ACTIVITY:
Your answer should be the lines below from the one holding "Round 1. On" through the one holding "Round 2. On", copied exactly and with nothing else.

Data excerpts
──────
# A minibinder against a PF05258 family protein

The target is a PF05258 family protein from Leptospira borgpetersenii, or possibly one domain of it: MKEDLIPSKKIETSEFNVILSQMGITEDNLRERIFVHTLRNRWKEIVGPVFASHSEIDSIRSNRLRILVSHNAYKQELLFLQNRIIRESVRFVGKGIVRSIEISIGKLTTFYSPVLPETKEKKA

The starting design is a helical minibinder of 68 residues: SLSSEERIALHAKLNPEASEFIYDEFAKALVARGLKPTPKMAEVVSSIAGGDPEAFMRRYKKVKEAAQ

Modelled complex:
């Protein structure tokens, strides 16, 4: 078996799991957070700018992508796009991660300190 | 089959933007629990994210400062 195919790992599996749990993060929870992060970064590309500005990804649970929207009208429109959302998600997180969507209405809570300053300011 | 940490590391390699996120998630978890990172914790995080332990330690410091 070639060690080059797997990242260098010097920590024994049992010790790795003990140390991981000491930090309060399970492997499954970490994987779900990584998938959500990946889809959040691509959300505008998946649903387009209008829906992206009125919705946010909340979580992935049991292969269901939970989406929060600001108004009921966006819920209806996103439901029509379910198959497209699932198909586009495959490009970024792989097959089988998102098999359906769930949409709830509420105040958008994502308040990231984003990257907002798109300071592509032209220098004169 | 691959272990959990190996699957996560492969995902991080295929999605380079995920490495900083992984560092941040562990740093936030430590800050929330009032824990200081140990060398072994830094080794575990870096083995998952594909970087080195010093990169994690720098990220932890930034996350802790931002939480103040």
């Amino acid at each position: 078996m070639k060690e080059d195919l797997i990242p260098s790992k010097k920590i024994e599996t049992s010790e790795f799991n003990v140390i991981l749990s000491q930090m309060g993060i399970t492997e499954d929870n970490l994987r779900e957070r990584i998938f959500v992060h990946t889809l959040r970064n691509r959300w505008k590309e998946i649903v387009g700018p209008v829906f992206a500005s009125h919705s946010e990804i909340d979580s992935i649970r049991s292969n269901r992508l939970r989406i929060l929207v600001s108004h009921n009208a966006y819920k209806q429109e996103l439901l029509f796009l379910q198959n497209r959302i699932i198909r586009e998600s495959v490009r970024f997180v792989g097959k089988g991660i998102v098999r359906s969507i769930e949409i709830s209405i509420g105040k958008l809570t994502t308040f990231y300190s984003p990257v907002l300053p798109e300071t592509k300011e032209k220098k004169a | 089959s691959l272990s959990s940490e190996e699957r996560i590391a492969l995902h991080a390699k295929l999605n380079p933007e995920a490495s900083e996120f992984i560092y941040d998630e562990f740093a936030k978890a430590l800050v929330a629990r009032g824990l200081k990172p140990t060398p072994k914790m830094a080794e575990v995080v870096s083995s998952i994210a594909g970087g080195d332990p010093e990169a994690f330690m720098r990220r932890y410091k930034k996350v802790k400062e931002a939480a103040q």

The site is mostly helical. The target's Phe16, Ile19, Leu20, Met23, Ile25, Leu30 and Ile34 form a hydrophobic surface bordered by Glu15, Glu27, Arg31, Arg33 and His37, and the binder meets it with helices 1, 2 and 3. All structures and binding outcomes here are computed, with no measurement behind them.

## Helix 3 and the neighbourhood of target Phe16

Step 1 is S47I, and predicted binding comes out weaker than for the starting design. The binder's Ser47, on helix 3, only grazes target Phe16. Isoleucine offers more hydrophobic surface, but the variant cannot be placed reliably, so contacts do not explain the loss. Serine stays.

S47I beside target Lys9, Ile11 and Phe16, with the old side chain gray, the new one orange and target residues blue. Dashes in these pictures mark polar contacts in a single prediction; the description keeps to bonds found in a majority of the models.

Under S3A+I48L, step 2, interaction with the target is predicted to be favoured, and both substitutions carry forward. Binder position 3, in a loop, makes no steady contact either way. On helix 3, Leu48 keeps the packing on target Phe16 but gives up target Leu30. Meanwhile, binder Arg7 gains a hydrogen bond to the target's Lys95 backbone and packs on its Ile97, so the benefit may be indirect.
──────
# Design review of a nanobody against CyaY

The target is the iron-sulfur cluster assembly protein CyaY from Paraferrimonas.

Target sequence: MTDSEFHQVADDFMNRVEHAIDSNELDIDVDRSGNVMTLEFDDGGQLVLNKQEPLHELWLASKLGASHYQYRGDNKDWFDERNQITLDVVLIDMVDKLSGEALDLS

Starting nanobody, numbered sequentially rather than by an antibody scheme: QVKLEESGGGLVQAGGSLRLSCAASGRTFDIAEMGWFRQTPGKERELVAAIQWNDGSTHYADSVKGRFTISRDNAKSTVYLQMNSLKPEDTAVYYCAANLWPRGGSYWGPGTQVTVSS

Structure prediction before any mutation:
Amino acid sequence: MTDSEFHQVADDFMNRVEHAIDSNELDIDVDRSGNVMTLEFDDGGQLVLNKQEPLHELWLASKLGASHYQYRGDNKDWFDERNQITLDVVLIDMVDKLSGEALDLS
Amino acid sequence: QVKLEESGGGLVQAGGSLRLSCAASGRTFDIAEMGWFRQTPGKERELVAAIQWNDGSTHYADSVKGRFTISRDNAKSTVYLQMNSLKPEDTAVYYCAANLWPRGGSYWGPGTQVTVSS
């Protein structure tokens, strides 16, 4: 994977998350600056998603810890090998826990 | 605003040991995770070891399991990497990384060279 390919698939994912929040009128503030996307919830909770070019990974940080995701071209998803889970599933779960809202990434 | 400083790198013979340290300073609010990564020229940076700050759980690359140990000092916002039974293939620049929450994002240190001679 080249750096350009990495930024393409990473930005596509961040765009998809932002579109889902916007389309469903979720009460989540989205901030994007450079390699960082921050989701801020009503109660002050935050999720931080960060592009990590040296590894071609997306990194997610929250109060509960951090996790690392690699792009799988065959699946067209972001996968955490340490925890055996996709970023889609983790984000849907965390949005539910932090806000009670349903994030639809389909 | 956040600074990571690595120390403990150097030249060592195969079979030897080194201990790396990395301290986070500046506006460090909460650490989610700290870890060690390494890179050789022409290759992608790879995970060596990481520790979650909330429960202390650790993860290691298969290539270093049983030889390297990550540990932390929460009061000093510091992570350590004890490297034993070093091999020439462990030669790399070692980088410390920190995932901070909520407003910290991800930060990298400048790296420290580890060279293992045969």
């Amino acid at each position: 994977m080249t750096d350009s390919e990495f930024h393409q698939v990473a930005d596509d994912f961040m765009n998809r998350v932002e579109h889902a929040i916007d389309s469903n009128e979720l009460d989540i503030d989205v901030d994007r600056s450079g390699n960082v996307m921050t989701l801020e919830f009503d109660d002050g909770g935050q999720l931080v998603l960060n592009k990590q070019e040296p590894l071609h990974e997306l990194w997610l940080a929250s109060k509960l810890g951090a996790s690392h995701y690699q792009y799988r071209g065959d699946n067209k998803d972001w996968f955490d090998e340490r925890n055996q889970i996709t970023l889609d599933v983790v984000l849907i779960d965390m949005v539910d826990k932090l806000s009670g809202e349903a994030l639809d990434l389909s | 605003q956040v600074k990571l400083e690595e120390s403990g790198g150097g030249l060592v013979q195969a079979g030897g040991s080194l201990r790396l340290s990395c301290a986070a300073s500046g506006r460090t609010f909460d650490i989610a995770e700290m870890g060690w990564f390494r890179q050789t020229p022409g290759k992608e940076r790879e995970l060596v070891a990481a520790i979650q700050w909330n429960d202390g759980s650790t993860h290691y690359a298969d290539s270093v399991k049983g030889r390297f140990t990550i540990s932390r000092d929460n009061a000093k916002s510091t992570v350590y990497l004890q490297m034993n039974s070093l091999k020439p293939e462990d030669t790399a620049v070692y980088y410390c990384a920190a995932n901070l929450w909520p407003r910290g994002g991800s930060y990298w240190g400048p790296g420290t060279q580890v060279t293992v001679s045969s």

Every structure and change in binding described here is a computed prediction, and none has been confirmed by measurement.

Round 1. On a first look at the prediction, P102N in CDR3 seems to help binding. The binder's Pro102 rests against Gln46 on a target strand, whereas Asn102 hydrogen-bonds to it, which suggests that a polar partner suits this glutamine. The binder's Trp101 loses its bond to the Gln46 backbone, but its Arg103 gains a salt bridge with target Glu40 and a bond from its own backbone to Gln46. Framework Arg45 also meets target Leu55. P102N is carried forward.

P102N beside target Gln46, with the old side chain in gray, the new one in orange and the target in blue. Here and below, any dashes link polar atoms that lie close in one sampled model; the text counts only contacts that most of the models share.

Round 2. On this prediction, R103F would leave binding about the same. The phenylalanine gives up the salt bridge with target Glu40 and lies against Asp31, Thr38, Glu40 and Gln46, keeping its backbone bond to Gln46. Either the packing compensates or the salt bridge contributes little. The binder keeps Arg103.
──────
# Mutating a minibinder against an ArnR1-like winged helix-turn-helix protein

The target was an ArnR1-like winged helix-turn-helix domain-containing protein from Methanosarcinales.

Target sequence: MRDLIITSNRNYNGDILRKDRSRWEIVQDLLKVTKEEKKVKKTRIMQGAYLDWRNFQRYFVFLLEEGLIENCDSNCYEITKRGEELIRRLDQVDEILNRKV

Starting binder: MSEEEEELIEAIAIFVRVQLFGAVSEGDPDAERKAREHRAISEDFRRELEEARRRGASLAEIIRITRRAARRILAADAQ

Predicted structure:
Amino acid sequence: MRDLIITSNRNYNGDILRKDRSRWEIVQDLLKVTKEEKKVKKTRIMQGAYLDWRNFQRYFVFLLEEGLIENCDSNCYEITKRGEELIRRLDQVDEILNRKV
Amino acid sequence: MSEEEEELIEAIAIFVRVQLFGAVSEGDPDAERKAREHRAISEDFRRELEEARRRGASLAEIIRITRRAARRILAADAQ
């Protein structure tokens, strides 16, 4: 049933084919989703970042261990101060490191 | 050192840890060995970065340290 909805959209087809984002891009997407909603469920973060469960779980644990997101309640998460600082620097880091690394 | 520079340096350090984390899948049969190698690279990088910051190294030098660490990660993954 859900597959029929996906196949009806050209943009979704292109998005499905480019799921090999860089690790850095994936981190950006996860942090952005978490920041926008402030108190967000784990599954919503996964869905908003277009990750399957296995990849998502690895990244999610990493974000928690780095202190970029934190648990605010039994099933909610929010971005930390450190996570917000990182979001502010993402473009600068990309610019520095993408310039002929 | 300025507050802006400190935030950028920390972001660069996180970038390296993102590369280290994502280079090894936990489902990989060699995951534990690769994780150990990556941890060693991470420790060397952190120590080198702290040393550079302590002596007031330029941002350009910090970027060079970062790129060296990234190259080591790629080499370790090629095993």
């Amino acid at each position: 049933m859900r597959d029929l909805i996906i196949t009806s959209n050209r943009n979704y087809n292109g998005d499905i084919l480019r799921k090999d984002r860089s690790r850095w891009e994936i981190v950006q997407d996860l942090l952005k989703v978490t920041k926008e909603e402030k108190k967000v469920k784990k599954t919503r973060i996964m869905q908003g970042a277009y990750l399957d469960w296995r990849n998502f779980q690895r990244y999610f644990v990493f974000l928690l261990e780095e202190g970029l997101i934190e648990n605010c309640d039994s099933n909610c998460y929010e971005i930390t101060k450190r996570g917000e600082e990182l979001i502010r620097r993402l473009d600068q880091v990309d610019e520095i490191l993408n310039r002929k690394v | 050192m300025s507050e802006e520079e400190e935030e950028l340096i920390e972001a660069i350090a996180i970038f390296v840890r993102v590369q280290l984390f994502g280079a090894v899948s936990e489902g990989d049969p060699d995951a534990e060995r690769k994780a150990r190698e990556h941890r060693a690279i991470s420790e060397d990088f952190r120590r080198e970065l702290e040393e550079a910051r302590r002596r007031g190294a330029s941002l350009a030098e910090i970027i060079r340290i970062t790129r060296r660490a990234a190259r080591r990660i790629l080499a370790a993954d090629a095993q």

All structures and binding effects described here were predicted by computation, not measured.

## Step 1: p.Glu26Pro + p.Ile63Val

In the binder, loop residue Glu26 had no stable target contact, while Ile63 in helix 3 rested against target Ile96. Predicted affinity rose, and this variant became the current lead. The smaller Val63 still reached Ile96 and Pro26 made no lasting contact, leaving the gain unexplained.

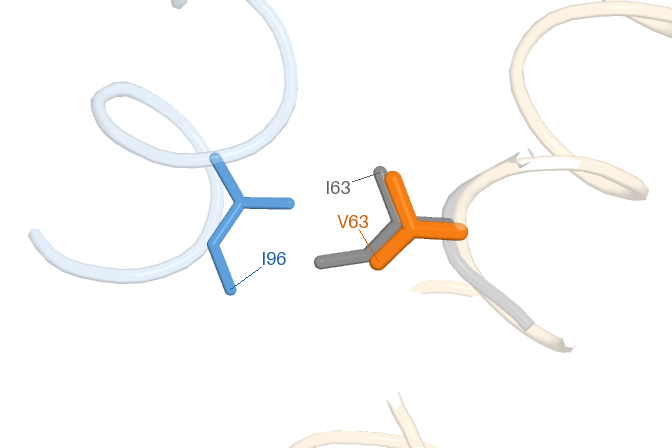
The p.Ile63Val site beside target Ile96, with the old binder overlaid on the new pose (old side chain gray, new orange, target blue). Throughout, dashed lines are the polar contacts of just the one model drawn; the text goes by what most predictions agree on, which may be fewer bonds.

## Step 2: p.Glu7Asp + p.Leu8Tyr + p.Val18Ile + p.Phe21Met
──────
OUTPUT FOR THIS TASK:
Round 1. On a first look at the prediction, P102N in CDR3 seems to help binding. The binder's Pro102 rests against Gln46 on a target strand, whereas Asn102 hydrogen-bonds to it, which suggests that a polar partner suits this glutamine. The binder's Trp101 loses its bond to the Gln46 backbone, but its Arg103 gains a salt bridge with target Glu40 and a bond from its own backbone to Gln46. Framework Arg45 also meets target Leu55. P102N is carried forward.

P102N beside target Gln46, with the old side chain in gray, the new one in orange and the target in blue. Here and below, any dashes link polar atoms that lie close in one sampled model; the text counts only contacts that most of the models share.

Round 2. On this prediction, R103F would leave binding about the same. The phenylalanine gives up the salt bridge with target Glu40 and lies against Asp31, Thr38, Glu40 and Gln46, keeping its backbone bond to Gln46. Either the packing compensates or the salt bridge contributes little. The binder keeps Arg103.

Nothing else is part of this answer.